The **tangent** at the point $$(x_0,y_0) = \big(x(t_0),y(t_0)\big)$$ to the parametric curve $$\big(x(t),y(t)\big)$$ is parallel to the vector $$$\big(x'(t_0),y'(t_0)\big).$$$

If $$x'(t_0)\neq 0$$, the parametric derivative or slope at $$t_0$$ is $$$ \frac{dy}{dx} = \frac{dy}{dt} \frac{dt}{dx}= \frac{y'(t_0)}{x'(t_0)}.$$$ It is the slope of the **tangent to the curve** at the point $$\big(x(t_0),y(t_0)\big)$$. If $$x'(t_0) = 0$$ and $$y'(t_0) \ne 0$$, the tangent is vertical.

For instance, the parametric derivative for the circle at $$t_0 = \pi/4$$ is $$$ \frac{dy}{dx} = \frac{\sin'(t_0)}{\cos'(t_0)} = \frac{\cos(t_0)}{-\sin(t_0)}= - \cot(t_0) = -1.$$$

We consider a function defined implicitly by the relation $$$ F\big(y(x),x\big) = 0$$$ around a point $$x_0$$. This means that the value of the function at $$x_0$$ is $$y_0$$ with $$F(y_0,x_0) = 0$$.

The **derivative of an implicit function** is the slope of the tangent to the curve at $$x_0$$. It is obtained by differentiating the implicit equation directly.

For instance, the slope of the tangent to the circle $$ y^2+x^2=1$$ is $$$\displaystyle y'(x) = -x/y.$$$ We get this by using the chain rule to differentiate the equation as a function of $$x$$: $$$ 2yy' + 2x=0. $$$

Functions of $$x$$ are differentiated in the usual way. $$y$$ differentiates to $$y'$$.

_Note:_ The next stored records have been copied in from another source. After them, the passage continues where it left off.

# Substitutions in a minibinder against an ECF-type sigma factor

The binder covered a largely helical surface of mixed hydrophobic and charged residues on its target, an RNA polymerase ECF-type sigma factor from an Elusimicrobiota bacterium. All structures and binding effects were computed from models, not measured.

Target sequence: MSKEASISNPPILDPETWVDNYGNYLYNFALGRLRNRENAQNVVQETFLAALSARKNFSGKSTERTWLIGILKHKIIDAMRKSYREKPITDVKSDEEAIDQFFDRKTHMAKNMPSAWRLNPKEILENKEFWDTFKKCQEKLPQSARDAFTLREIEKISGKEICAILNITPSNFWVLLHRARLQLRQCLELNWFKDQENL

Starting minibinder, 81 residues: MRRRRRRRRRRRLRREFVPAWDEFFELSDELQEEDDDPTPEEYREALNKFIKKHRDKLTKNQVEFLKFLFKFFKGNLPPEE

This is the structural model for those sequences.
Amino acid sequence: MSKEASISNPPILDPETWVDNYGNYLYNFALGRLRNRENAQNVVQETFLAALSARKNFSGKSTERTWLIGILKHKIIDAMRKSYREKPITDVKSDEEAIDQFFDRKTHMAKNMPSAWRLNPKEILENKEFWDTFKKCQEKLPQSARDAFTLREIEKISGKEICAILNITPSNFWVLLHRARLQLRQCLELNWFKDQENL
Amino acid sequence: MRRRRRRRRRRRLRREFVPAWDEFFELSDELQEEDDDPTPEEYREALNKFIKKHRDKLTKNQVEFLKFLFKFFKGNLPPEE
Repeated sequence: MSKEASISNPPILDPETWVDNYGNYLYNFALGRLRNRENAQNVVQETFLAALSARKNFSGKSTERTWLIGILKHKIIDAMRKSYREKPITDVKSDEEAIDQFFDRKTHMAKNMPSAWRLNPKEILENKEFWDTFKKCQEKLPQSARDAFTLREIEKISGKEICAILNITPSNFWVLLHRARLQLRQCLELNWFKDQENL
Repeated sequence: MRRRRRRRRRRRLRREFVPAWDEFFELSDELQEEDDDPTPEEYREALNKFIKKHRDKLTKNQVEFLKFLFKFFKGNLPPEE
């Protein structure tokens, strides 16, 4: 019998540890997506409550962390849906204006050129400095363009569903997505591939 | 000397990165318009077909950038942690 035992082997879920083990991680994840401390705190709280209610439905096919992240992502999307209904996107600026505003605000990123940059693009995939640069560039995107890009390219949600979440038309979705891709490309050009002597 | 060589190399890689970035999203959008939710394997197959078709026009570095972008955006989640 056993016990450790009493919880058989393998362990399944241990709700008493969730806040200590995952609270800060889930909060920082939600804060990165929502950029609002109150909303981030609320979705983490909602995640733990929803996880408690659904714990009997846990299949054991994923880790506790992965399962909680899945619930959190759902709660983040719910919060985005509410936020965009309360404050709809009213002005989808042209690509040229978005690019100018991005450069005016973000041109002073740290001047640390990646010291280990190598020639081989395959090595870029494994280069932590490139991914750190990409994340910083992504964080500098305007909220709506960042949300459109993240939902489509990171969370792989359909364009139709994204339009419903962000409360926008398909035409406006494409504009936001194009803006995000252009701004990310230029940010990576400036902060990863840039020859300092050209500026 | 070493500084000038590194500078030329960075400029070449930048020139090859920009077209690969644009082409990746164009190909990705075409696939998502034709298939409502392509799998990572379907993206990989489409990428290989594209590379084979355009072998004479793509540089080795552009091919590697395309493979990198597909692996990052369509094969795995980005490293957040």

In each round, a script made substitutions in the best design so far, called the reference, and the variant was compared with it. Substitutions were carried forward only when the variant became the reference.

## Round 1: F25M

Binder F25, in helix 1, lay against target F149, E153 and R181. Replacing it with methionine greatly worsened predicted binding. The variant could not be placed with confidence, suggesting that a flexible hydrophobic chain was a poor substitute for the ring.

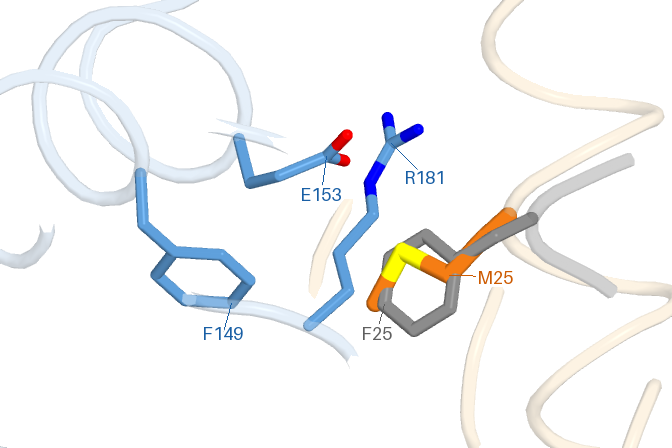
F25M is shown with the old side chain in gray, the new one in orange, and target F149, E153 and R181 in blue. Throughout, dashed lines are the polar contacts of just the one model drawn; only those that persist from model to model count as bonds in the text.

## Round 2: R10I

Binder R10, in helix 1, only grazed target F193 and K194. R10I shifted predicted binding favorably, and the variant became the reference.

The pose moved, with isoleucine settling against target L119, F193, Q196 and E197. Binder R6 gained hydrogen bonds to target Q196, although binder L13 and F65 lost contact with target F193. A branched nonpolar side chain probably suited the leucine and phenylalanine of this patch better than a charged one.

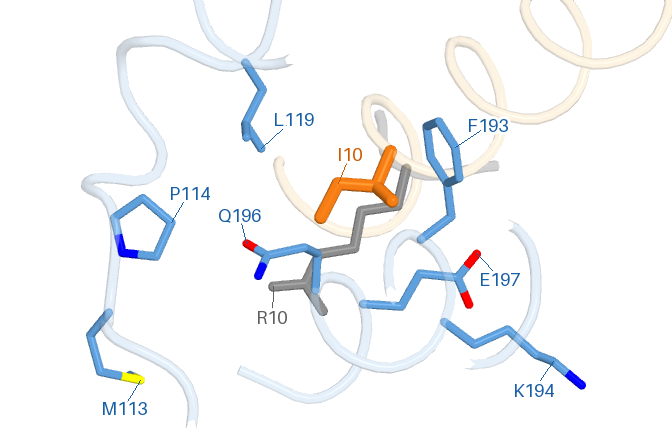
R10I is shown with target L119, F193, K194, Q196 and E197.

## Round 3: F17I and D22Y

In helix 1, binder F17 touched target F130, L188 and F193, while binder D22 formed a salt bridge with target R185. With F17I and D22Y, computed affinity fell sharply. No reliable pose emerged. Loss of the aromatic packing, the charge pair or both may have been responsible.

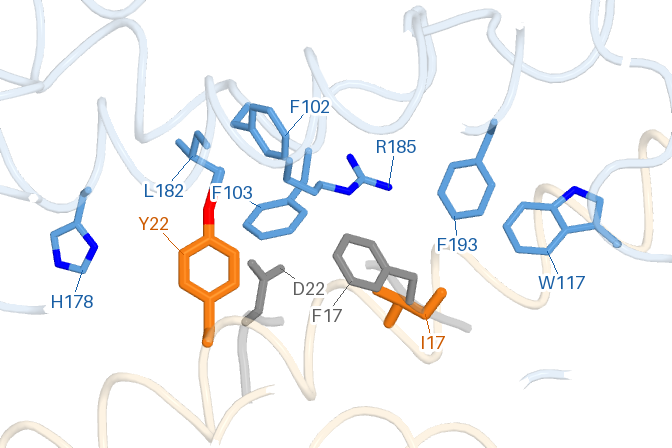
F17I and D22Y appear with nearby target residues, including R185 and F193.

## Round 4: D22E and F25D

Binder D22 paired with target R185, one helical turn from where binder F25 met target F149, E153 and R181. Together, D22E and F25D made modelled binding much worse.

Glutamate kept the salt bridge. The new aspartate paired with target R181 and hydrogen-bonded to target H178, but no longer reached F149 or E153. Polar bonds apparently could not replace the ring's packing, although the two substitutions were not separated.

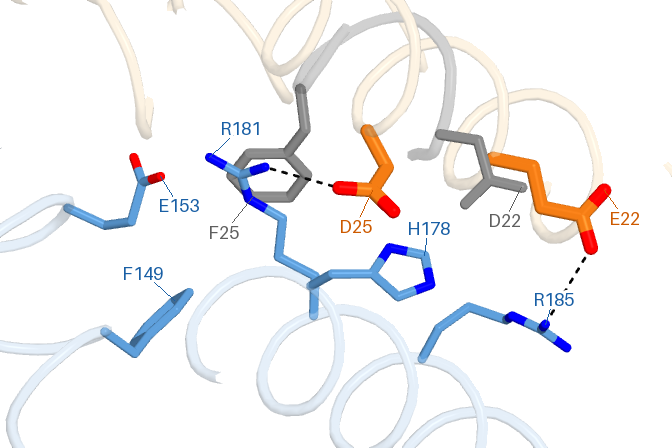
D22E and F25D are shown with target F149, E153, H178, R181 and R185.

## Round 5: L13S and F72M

The partial derivative is useful for the differentiation of implicit functions.

The partial derivative in $$y$$ of the two-variable function $$ F(y,x)$$ is the derivative of the one-variable function $$y\mapsto F(y,x)$$. Here $$x$$ is frozen and seen as a parameter. The partial derivative is denoted $$\displaystyle \frac{\partial F}{\partial y}$$ or $$F'_y$$.

We define the partial derivative $$F'_x$$ of $$F$$ with respect to $$x$$ similarly.

The **derivative of an implicit function** $$$ F\big(y(x),x\big) = 0$$$ is the slope of the tangent to the curve at $$x_0$$. It is given by the formula $$$ \frac{dy}{dx}(x_0) = \frac{-F'_x\big(y_0,x_0\big)}{F'_y\big(y_0,x_0\big)},\qquad F(y_0,x_0) = 0. $$$

By the chain rule, we get $$$ 0 = \frac{d}{dx} F\big(y(x),x\big) = y'(x) F'_y\big(y(x),x\big) + F'_x\big(y(x),x\big). $$$

For instance, the slope of the tangent to the circle $$ y^2+x^2=1$$ is $$\displaystyle y'(x) = -x/y.$$ We get this by differentiating the equation or computing the partial derivatives $$$ 2yy' + 2x=0,\qquad F'_x = 2x,\quad F'_y = 2y. $$$